Vehicle localization is a prerequisite for automated and autonomous driving functions. The vehicle has to ‘know’ its environment to safely find its way around. The challenge was to use camera, radar, and odometer sensor data to enable very precise vehicle localization in an unknown environment for an automatic parking function. When the vehicle travels the same path again, the system has to be able to recognize that path, compare the changing environment to the stored map of this environment, and navigate it automatically.
GPS data is not always precise. For example, the signal may not penetrate to underground garages. However, a reliable ground truth is necessary to assess the localization system’s performance. This means engineers have to define a dependable way of accurately localizing the vehicle based on its automated driving function’s use cases.
We rose to this challenge by developing sophisticated algorithms that compare the stored map of the environment with current data. Weather conditions, other road users, and objects can change the environment and therefore impact the vehicle’s motion planning.
Fusion algorithms draw on the strengths of one sensor system to compensate for the weaknesses of another. We used plausibility algorithms to identify inaccurate sensor readings and omit these data to prevent their further processing downstream. A high-performance debugging and development framework enabled us to develop and debug localization components in a targeted and isolated manner. Our engineers also defined a reference system suitable for acquiring real ground truth data and selected a laser tracker for this purpose.
A simulation can serve to compare environmental data. Overlapping yellow and red arrows indicate a perfect match of current and stored environmental data.

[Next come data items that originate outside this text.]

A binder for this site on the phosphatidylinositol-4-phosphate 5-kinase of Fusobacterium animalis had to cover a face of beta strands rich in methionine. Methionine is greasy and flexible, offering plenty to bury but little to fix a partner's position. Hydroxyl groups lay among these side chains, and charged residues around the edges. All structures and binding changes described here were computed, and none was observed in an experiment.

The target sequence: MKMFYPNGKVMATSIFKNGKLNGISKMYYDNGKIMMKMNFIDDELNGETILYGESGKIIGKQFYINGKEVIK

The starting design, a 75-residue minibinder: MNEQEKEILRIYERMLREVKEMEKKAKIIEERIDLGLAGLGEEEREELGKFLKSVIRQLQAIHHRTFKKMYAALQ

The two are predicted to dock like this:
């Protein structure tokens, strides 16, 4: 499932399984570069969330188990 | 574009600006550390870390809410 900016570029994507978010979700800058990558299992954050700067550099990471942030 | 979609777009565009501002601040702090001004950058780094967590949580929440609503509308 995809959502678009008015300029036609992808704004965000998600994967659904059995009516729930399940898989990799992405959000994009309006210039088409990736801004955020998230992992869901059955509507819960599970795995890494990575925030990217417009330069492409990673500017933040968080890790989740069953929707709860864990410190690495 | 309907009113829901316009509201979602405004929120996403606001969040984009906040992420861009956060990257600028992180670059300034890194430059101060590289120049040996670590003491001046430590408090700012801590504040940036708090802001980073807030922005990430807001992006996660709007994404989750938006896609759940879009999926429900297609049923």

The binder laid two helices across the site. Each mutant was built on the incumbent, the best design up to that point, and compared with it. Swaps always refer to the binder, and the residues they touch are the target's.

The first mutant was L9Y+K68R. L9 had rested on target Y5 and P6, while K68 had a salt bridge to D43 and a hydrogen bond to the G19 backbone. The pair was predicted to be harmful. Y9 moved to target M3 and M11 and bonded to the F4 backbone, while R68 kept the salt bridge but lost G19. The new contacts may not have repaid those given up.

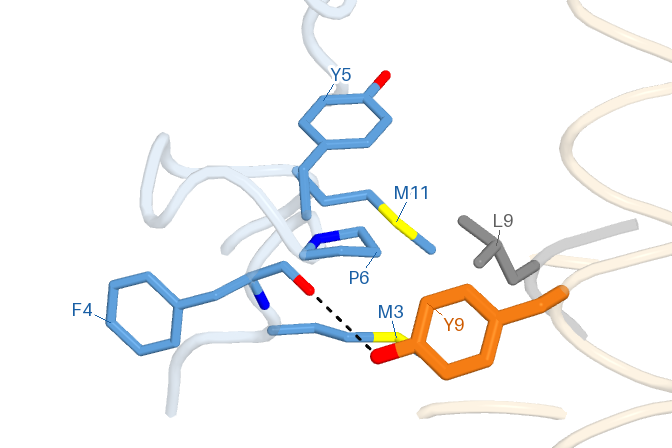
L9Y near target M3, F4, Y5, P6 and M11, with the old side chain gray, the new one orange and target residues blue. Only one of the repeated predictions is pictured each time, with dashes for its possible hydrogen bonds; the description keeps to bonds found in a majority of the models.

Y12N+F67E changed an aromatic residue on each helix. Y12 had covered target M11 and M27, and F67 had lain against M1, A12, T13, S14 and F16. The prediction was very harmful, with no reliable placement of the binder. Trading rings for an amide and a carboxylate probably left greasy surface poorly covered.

The outcome of these efforts is a radar-based localization framework that can be supplemented with camera, GPS, and odometer sensor data. To contain complexity, we combined different approaches to localization and tested the results with simulations. The team accelerated the development process by efficiently re-simulating the target software with Python scripting. This way, we were able to immediately render and optimize simulation results. CI/CD-based agile software development kept our options open and flexible throughout the project.